Os projetos que tentam unir conhecimento popular e científico no Brasil

No Brasil, especialmente na região amazônica, projetos científicos têm buscado aproximar ciências que, por séculos, caminharam separadas. Essa abordagem interdisciplinar visa combinar conhecimentos de áreas como biologia, antropologia e sociologia para entender melhor os desafios ambientais e socioeconômicos da região.

Projetos como o ADAPTA III e o AmazonFACE são exemplos de iniciativas que buscam integrar ciências naturais e humanas. O ADAPTA III investiga como as espécies aquáticas reagem às mudanças climáticas, enquanto o AmazonFACE simula o aumento de dióxido de carbono em partes intocadas da vegetação amazônica. Esses projetos enfrentam desafios, como a dificuldade de fazer cientistas de diferentes áreas se comunicarem efetivamente.
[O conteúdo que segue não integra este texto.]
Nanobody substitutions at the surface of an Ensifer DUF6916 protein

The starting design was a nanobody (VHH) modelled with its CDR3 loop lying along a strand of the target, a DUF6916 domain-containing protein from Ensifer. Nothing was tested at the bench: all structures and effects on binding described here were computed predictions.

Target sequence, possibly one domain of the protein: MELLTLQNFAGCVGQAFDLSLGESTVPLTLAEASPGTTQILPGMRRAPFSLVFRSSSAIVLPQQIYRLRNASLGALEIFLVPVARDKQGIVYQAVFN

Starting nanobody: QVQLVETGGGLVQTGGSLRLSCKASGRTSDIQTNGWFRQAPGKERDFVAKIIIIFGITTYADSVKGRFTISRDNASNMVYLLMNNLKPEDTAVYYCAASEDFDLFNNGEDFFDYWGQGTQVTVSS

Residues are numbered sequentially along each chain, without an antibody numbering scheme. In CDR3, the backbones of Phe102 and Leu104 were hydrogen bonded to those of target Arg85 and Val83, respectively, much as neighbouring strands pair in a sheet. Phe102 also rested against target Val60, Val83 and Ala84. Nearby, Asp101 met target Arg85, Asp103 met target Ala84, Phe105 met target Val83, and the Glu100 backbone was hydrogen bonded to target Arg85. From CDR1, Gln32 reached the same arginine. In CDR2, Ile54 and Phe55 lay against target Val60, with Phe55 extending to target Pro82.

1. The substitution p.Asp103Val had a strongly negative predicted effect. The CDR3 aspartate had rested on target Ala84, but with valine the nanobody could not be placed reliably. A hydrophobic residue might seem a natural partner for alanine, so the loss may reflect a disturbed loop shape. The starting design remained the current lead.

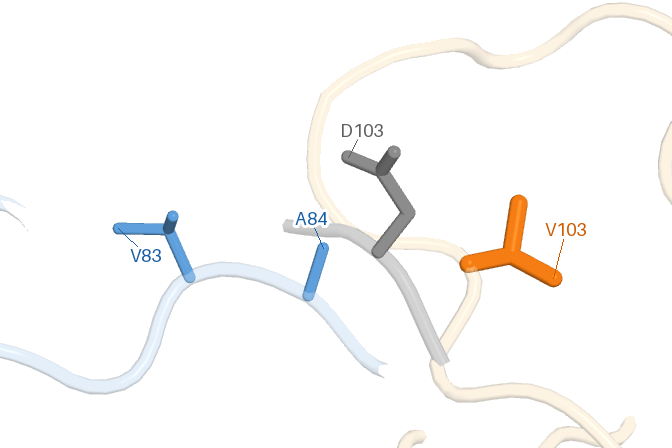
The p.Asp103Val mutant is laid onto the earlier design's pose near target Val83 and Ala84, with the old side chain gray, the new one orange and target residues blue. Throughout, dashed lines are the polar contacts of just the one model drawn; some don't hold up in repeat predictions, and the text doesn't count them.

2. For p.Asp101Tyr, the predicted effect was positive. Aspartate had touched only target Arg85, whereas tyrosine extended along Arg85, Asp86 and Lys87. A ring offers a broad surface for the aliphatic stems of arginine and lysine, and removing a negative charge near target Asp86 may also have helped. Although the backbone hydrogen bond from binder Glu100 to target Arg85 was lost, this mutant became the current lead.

A disciplinarização da ciência

A disciplinarização da ciência começou a se fortalecer durante a Revolução Científica, quando figuras como Galileu Galilei e Isaac Newton começaram a investigar a mecânica celeste utilizando observação, raciocínio lógico e instrumentos. Com o tempo, surgiram novos métodos e aparatos, e a ciência se dividiu em disciplinas e subdisciplinas dedicadas a frações específicas da natureza.

Essa divisão se cristalizou nas universidades, criando comunidades que raramente dialogavam. No Brasil, o modelo de ensino superior técnico, setorizado e competitivo se consolidou no século 20, inspirado em modelos europeus. A disciplinarização e a institucionalização da ciência avançaram lado a lado, com a criação de academias reais e a delimitação de novos campos de saber.

Reconstruindo pontes

A interdisciplinaridade deixou de ser um ideal intelectual para se tornar uma questão de sobrevivência civilizatória. A crise ambiental expôs os limites do excesso de compartimentalização, e a ciência precisa agora preservar a vida. A ideia de interdisciplinaridade foi popularizada nos anos 1960 e difundida em seminários patrocinados pela Organização das Nações Unidas (ONU) em 1970.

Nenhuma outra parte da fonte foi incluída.